Yuval Diskin told a closed-door meeting of MPs that the Islamist group would have a stake in easing tensions in its Gaza stronghold but would instead seek to escalate violence in the West Bank, parliamentary sources said.
The Shin Beth chief said there was a 50 percent chance security forces dismantling Israeli settlements would come under Palestinian militant fire during the operation, local media reported.
His assessment came as an international report concluded that Hamas, behind most anti-Israeli attacks in the last five years, was likely to hold fire during the pullout as it seeks to build a political support base.
Palestinian leader Mahmud Abbas has relocated to the Gaza Strip in a bid to ensure that the withdrawal takes place without militant attacks from Hamas or its smaller rival Islamic Jihad.
Israeli Prime Minister Ariel Sharon again said that the army would not hesitate to take action against such groups in the event of attacks during or after the withdrawal.
"The IDF (Israeli Defence Forces) will react with determination against terrorist activity and will take very serious action against terrorist organisations during the disengagement and after the pullout from Gaza," he said in a speech before leaving for France.
Three weeks before what is to be Israel's first withdrawal from Palestinian territory, 5,000 soldiers and police were undergoing a week of intense training exercises on how to evacuate settlers from their homes.
Evacuation teams are being physically and emotionally trained on how to remove settlers from their homes at an urban warfare site in southern Israel built to resemble a settlement and nicknamed "Chicago".
Troops were being put through their paces and prepared for possible Palestinian militant violence during the operation, closely watched by Defence Minister Shaul Mofaz and chief of staff Dan Halutz, military sources said.
A further 7,000 soldiers and police will undergo the same exercise next week before thousands of troops are deployed to bases just outside the Gaza Strip on August 14, three days before the pullout is set to begin.

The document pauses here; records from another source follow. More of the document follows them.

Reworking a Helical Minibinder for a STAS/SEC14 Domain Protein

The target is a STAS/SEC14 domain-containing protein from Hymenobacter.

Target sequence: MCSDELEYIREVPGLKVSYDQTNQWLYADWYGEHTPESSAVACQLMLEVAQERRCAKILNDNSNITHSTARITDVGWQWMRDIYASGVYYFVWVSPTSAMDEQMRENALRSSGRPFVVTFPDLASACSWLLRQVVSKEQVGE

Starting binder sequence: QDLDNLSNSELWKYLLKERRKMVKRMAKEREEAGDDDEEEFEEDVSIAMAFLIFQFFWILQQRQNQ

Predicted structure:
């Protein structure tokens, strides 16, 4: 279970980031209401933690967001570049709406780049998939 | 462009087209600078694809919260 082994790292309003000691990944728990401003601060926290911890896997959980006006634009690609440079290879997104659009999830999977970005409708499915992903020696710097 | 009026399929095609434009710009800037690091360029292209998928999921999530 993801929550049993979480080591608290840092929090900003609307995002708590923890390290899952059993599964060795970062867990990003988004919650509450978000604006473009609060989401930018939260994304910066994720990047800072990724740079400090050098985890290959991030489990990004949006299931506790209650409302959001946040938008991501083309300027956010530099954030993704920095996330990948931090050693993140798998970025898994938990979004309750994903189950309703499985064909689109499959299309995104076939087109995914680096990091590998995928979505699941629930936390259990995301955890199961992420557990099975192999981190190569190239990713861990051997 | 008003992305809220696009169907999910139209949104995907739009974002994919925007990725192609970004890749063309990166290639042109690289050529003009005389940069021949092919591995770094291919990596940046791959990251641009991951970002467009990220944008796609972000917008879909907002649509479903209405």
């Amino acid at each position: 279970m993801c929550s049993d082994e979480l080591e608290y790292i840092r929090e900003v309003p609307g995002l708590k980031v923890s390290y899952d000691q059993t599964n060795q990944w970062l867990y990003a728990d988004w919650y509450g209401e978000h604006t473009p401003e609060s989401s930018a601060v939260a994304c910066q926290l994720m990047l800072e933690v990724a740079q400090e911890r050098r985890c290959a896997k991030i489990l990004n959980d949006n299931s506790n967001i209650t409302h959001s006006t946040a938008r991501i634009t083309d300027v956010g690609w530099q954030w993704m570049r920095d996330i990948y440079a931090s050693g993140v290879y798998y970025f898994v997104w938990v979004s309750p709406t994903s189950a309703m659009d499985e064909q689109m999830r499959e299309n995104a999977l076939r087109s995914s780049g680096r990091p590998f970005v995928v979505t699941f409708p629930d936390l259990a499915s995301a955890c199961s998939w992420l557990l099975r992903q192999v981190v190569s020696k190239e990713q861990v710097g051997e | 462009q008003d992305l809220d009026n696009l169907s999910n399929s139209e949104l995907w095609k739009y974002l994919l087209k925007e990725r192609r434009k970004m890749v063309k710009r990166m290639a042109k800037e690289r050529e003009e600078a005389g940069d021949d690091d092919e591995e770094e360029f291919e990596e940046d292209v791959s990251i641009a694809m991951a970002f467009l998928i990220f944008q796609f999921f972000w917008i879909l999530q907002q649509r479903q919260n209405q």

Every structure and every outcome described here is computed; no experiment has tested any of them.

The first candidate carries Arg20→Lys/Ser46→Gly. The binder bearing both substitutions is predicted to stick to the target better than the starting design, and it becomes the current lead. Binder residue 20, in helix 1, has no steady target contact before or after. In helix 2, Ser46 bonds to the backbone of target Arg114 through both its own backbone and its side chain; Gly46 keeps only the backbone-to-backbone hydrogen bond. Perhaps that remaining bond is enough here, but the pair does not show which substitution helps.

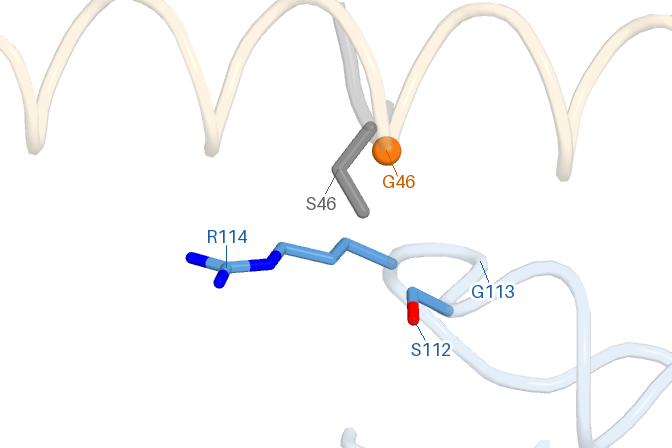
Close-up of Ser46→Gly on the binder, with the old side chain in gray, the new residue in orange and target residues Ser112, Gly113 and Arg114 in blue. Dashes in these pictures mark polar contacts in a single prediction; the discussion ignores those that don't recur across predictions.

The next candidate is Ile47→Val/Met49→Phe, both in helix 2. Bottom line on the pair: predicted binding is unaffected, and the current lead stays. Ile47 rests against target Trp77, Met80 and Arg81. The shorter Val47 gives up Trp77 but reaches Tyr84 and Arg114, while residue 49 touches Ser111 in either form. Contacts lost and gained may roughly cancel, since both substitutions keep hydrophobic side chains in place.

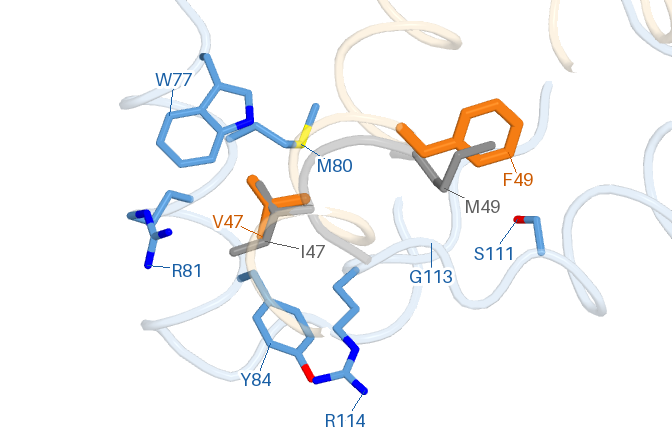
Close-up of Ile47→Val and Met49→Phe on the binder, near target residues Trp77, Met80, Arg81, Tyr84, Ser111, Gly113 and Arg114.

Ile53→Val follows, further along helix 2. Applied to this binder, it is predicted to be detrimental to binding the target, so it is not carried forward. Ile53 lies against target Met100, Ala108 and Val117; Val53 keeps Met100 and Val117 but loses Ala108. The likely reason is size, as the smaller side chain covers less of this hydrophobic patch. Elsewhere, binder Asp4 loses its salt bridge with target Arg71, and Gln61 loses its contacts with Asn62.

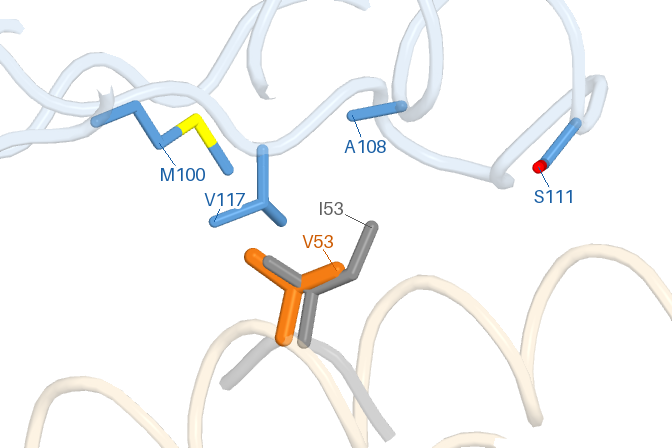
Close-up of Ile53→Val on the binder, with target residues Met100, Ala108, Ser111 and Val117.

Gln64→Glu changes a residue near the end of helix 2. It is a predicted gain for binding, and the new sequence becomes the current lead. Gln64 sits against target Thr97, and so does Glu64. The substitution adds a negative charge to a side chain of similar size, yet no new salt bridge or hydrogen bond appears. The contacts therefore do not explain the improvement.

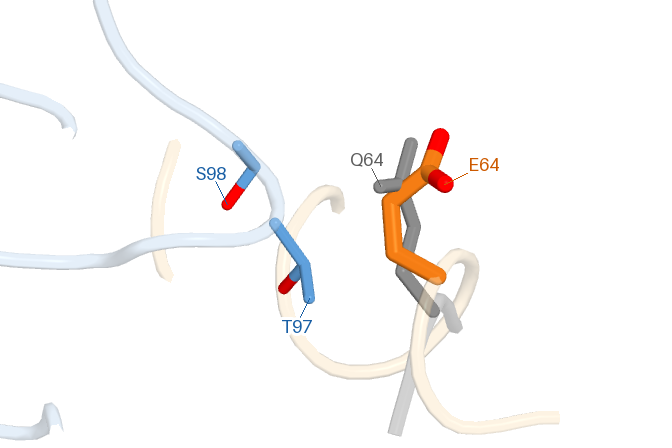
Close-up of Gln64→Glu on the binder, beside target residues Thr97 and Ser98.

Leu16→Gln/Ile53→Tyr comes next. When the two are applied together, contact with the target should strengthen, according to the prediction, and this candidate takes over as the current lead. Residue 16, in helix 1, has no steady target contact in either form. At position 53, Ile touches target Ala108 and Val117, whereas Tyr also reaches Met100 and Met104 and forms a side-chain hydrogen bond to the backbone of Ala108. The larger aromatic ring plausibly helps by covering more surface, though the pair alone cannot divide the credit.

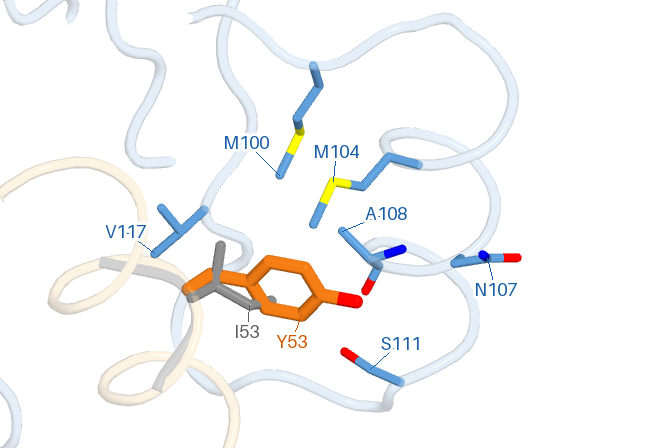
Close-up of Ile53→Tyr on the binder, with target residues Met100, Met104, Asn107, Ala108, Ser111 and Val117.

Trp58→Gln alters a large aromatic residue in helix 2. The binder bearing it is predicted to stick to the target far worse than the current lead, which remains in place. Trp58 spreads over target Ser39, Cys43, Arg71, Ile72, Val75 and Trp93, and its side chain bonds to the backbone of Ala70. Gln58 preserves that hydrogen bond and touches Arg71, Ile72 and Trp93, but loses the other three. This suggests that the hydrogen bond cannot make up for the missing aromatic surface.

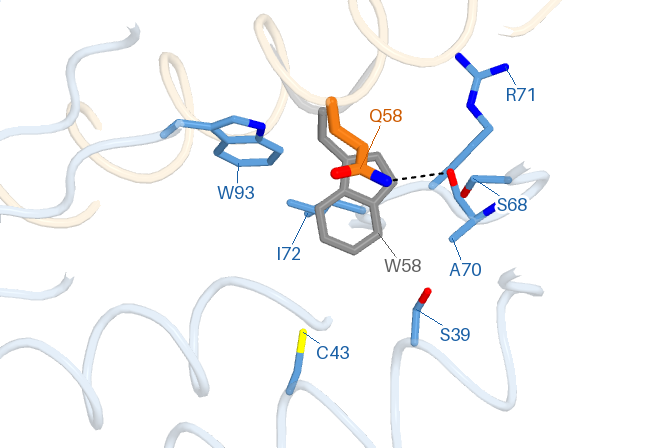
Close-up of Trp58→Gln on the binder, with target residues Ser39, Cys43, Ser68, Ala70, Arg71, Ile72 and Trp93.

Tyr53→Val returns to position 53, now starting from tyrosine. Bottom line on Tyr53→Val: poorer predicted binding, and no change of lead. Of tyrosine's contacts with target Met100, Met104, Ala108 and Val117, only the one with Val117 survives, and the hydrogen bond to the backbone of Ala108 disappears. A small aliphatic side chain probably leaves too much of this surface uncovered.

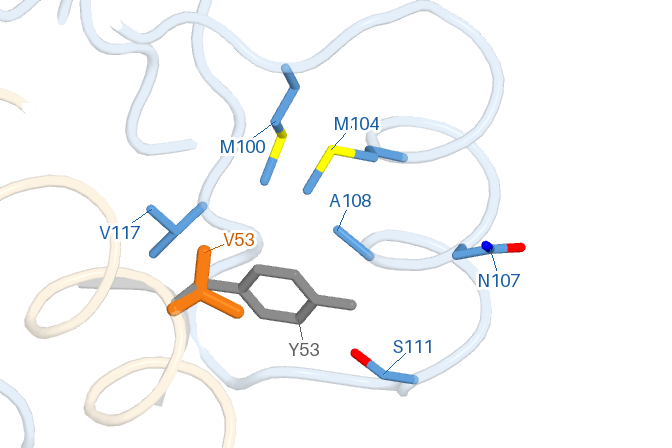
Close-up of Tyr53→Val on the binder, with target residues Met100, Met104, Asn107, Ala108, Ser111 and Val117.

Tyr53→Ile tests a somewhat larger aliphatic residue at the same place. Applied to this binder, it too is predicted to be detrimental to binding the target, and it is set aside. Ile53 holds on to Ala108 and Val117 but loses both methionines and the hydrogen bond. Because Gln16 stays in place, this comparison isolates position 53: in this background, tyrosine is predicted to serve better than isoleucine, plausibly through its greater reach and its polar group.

Fiercely opposed to the withdrawal, Jewish extremists have cast an ancient Aramaic death curse on Sharon, imploring "angels of destruction" to kill the premier, the online edition of the Yediot Aharonot newspaper revealed.
In a cemetery at dawn last Friday, rabbi Yossef Dayan presided over the "pulsa dinura", or "rod of fire" in Aramaic, attended by around 20 radicals who implored God to curse the premier for his presumed sins.
Far-right Israeli activists held the same ceremony to pray for the death of Yitzhak Rabin in 1995. A few days later the prime minister was assassinated by a Jewish extremist for trying to make peace with the Palestinians.
On Tuesday, the army announced that only immediate relatives of settlers would be allowed into the doomed settlements in Gaza, which earlier this month were declared a closed military zone to anyone without a special entry permit.
Ultra-nationalists have tried to flood the settlements in order to impede the evacuation.
An army spokeswoman said the change of policy was determined following a security assessment of the "illegal presence of large numbers of individuals" in the Gaza Strip.
Palestinian prime minister Ahmed Qorei reiterated that the government was ready to assume responsibility in the territory, but again criticised Israel for failing to supply requested details on the arrangements.
"We are ready on the second day of disengagement to take our responsibility in the Gaza Strip and West Bank," he said, before travelling to Gaza to attend a meeting of a ministerial committee tasked with overseeing the pullout.